• Problem details
Only the number is needed: how many lines of the records include "affinity"?

• Source data
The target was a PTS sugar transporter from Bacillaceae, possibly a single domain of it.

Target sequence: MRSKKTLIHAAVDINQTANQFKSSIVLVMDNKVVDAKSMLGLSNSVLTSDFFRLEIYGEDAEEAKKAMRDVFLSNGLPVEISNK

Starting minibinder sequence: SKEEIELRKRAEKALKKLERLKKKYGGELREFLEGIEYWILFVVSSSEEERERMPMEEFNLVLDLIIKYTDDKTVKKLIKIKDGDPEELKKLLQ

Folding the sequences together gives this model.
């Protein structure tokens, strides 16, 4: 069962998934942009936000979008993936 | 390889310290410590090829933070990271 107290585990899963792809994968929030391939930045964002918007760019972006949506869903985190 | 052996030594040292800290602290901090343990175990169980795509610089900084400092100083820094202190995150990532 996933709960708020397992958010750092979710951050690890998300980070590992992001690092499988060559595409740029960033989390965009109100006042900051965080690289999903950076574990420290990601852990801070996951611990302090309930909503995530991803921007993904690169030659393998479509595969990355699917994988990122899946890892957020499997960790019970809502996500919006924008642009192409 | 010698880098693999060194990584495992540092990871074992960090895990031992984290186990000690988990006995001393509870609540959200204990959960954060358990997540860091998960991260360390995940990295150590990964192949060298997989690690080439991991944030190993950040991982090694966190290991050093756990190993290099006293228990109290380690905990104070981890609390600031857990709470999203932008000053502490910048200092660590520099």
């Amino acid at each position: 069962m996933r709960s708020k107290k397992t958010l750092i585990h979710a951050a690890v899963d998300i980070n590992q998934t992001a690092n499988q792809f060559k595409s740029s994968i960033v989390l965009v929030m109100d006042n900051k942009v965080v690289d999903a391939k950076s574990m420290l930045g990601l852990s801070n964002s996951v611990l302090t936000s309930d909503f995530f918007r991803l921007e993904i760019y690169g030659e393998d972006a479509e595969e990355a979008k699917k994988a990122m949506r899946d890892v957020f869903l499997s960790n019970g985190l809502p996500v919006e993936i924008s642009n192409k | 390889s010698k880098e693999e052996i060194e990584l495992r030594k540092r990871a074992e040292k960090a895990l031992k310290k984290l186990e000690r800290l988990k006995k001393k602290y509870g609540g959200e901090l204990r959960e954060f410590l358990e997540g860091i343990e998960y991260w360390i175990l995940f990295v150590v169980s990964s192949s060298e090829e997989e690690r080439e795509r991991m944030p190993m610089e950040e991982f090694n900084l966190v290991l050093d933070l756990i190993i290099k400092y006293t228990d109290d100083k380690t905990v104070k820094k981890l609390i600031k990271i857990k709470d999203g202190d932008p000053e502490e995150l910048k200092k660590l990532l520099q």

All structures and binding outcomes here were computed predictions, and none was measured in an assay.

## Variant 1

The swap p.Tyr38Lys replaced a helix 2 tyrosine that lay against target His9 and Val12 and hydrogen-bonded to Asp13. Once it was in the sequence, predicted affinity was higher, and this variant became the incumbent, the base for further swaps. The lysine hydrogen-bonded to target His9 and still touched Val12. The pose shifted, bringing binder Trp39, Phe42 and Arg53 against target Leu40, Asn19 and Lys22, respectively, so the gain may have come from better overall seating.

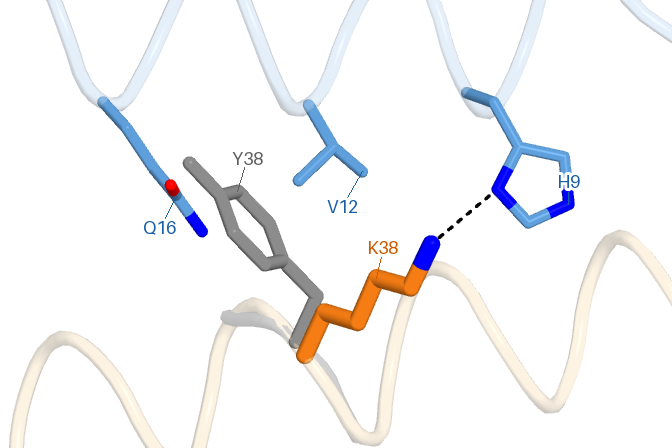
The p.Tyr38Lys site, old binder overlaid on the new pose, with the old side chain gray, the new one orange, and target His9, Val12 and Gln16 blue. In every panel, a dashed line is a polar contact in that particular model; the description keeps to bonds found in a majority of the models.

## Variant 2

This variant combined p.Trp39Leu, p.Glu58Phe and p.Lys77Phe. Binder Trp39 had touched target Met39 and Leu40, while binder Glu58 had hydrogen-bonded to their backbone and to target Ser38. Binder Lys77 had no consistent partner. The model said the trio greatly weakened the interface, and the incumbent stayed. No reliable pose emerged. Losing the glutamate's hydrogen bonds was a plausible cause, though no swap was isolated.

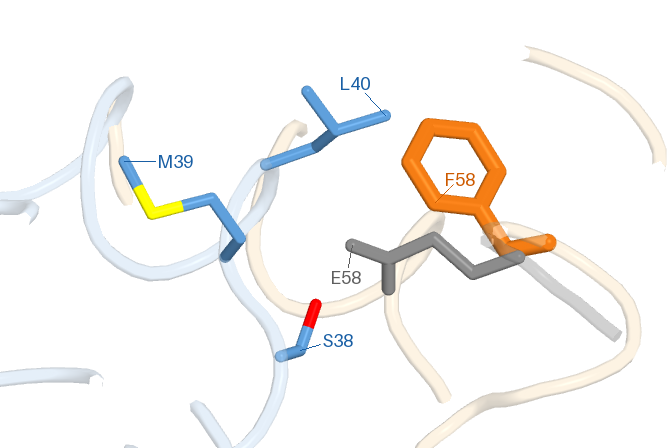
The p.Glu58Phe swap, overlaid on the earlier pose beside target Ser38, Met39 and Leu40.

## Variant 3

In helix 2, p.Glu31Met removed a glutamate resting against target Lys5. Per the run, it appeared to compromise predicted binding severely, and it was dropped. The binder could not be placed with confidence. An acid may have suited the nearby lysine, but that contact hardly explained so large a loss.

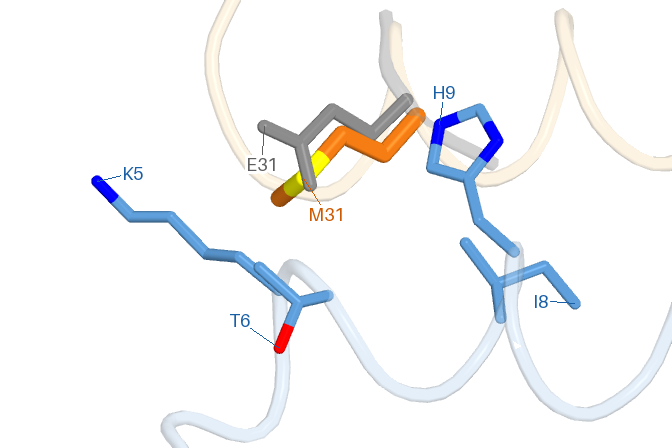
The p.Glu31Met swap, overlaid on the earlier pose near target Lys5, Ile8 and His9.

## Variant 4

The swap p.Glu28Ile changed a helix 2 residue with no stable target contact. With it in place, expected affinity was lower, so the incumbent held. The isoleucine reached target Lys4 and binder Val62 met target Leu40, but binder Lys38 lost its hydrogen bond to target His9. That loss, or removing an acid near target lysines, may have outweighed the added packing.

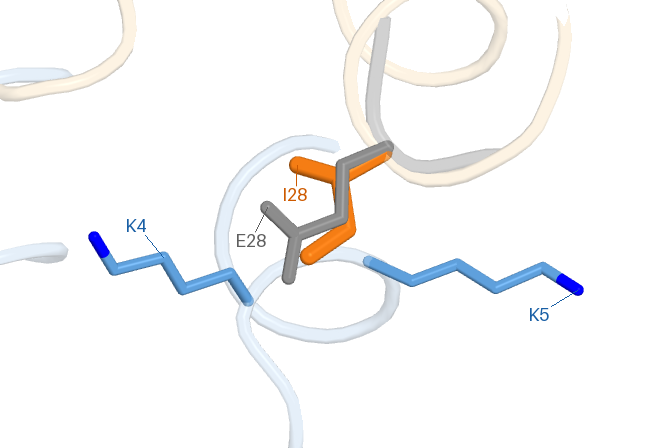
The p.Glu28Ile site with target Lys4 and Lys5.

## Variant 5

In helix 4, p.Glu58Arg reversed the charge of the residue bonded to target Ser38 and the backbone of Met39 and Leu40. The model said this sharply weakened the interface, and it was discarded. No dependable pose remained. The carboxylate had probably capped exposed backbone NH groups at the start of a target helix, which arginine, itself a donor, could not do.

• Answer box
2